Здесь, в этом железо-бетонном коконе, где я укрылся от чужих мыслей и голосов, наедине с тенями прошлых жильцов, ощущая живое шевелящееся нечто, которому нет ни предела, ни объяснения, на самой окраине супердеревенского куста, здесь, завернувшись в ночь, как в одеяло беспамятства, всматриваясь в диковинные пределы иных миров, некоторые из которых похожи на наш и населены внешне такими же людьми, а другие напоминают бесконечные полки с заспиртованными уродцами, здесь, в однокомнатной квартире с вечно протекающим туалетом и соседями, которые то и дело буравят мое терпение своими злосверлящими дрелями, здесь, где дрожат и рвутся нервы, как пузырьки в кипящем сосуде (странное дело, вода в нем как будто ледяная), где слабеет мой дух, и воля теряет направление в тишайшем до рези в ушах хранилище образов и мудрых жестокостей, подобных то книгам в обложках из человечьей кожи, то спортивным играм, когда проигравших приносят в жертву, вырывая сердце на кривом алтаре, здесь, в этом двенадцатиэтажном бело-голубом доме, где иногда по утрам дрожат стекла от пролетающих прямо над крышей тяжелых бомбардировщиков (неподалеку Щупинское аэрополе), а по вечерам со двора доносится лай собак и мятежные пьяные вопли, именно здесь, где я сам себе кажусь уже каким-то древним призраком, вызванным по ошибке, потерявшим хозяина и слоняющимся в четырех стенах, не в силах пройти их насквозь и вернуться на Ту Сторону, именно здесь, где я придумываю свою историю, а моя история происходит со мной, именно здесь я понял: хоть смейся, хоть плачь, а с прошлым не расстанешься, это оно расстается с нами, выталкивая из себя, извергая в наше настоящее, настолько настоящее, что порою хочется, чтобы оно было немного искусственным, вроде той гэдээровской железной дороги с домиками, деревьями, маленькими пластмассовыми машинками и приклеенными человечками, как это было установлено в начале 80-х в магазине «Лейпциг», куда многие из нас ездили, чтобы нажать на кнопку и привести в действие восхитительный макет. Но даже там нельзя было перевести стрелки.
25.4.****. Щупино.
Проигрыш с выигрышем одновременно – в «Цербере» вышла статья, в
«Аргусе» – нет. А в голове вертится неизданная книга, как
пропеллер, вдавленный в Карлсона... Надо выстраивать стратегию, но
реальную, действовать осознанно, а не наобум. Имеется
несколько векторов, но надо правильно распределять время. Пусть
не стопроцентно, а приблизительно, но нужно ощущать: в это
утро есть задача сделать то-то – и выполнять. Тогда добьемся
успеха, который есть независимость, в том числе финансовая.

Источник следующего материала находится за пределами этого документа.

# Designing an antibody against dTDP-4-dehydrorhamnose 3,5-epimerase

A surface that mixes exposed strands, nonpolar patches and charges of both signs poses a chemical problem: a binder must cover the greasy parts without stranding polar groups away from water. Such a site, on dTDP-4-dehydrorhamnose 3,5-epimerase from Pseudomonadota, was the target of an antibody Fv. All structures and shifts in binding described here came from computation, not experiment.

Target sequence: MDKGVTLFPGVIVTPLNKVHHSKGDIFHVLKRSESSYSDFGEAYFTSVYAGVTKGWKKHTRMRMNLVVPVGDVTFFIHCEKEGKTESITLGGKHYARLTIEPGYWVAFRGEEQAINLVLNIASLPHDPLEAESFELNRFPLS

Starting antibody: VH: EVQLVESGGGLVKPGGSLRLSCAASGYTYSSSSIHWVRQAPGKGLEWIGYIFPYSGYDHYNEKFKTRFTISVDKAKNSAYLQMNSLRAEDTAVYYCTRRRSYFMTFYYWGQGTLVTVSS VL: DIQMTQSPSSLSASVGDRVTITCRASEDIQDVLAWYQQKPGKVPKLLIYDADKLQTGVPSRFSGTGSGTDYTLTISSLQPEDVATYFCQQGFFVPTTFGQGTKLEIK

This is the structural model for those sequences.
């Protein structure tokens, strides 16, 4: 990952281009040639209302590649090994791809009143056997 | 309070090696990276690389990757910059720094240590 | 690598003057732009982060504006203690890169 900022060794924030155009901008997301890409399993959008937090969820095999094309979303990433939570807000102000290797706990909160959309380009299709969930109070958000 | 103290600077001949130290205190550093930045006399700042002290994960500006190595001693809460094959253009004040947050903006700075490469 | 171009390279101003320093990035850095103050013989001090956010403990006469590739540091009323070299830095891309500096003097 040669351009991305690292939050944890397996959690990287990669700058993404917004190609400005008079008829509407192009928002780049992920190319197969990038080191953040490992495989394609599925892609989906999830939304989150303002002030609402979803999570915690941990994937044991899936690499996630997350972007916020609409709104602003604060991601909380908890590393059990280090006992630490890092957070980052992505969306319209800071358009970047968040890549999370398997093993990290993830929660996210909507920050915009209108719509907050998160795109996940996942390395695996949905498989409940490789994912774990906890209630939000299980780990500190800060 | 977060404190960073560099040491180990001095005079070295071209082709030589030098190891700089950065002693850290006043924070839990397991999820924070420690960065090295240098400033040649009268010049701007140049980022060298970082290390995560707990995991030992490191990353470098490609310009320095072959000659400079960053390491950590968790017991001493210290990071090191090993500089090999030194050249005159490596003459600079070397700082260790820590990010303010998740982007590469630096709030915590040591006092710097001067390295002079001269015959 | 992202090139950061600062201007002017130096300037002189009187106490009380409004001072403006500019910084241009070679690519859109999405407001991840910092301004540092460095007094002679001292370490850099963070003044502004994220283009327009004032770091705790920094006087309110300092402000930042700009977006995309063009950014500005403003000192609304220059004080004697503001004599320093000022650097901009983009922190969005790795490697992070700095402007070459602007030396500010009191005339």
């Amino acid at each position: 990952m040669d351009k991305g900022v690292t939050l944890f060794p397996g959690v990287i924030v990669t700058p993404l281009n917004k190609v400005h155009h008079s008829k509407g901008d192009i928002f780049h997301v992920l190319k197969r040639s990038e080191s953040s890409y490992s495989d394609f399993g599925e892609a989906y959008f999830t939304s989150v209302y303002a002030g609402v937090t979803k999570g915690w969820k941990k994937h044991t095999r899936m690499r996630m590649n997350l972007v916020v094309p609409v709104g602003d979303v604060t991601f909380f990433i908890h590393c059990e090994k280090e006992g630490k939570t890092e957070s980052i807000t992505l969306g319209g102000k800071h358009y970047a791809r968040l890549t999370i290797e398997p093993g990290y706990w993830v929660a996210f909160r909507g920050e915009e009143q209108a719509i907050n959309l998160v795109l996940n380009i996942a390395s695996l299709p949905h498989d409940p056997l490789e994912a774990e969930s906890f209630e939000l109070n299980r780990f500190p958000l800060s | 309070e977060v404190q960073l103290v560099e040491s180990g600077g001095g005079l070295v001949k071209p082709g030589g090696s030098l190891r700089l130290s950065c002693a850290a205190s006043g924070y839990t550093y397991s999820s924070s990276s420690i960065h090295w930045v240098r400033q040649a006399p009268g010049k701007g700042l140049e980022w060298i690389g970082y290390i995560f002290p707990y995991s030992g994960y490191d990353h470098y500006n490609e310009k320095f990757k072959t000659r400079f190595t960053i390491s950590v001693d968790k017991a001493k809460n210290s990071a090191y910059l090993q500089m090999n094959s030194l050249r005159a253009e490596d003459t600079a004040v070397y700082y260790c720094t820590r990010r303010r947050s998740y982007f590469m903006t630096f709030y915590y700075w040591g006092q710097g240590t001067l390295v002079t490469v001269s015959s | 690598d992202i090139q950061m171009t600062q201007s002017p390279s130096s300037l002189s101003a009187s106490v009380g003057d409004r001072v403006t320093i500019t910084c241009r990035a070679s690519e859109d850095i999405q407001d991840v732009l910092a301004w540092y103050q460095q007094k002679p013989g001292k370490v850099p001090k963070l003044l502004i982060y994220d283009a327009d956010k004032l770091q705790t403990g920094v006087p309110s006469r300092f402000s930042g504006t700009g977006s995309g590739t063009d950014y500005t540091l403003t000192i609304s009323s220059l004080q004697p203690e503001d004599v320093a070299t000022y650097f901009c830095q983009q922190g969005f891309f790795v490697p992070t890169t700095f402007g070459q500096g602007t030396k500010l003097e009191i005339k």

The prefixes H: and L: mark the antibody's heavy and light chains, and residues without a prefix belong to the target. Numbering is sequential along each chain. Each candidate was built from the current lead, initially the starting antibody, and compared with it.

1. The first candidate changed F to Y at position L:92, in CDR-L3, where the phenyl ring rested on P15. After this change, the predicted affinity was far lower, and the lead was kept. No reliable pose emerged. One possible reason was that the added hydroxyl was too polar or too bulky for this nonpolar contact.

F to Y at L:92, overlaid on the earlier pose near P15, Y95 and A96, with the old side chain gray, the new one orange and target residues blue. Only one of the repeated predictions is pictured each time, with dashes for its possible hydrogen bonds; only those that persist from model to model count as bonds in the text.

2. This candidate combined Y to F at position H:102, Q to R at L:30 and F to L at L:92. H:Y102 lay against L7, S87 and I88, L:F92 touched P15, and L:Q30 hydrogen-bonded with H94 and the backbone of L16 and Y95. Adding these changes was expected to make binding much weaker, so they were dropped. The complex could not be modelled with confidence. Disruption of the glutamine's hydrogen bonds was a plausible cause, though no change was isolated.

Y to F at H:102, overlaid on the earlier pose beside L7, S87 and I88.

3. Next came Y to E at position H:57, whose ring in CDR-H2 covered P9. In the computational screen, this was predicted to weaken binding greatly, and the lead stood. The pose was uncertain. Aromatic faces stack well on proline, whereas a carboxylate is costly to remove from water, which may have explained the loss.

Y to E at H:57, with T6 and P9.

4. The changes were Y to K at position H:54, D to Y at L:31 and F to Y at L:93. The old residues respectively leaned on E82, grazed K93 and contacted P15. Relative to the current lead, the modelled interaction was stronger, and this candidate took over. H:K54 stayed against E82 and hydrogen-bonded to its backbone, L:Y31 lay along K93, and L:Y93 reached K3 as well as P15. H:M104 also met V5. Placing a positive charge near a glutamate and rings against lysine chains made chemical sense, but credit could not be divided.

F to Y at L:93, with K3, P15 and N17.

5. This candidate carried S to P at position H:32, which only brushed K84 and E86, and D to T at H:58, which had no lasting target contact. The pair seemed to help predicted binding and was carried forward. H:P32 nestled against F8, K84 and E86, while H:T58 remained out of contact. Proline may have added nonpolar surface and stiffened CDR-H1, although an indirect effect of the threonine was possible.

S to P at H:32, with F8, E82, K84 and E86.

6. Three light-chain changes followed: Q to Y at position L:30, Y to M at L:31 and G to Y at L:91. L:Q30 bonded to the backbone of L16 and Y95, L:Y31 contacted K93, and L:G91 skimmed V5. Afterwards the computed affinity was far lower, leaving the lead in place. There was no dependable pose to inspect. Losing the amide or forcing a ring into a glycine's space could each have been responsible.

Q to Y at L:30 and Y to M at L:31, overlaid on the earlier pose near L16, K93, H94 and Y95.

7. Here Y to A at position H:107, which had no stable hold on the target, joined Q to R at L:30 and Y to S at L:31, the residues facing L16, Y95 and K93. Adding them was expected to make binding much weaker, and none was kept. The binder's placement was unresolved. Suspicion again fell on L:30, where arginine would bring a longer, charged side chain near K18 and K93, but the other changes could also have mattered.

Это будет длиться не один год. Нужно спокойствие, сила,
сосредоточенность. И не лезть поперек собственной тени. Драйв –
он есть: смело смотреть навстречу собственной смерти, но и не
сторониться жизни. Расставим приоритеты по порядку, как
поучал Крамник Карпова и Каспарова. Финансовый вопрос (П.З.?) –
подготовка к печати + печать (Хмыкин?) – состав текстов (я,
конечно, я!) – художник (Чапурко?). Обязательно позвонить
П.З., у него были какие-то бандиты с деньгами... Опять же –
спокойствие, только спокойствие. Будь спокойным, чтобы не
превратиться в покойника. В Одессе жил один человек,
американо-итальянец Юджин Споккони, а на самом деле – временный
репатриант Женя Спокойный... Нет, все-таки трудно выстраивать
математику. Я бог, я царь, я потный энергетик, который в рай
стрельнул билетик.
28-29.****. Щупино.
Вечером, пока гулял со своим спаниэлем Гельби, придумал проект.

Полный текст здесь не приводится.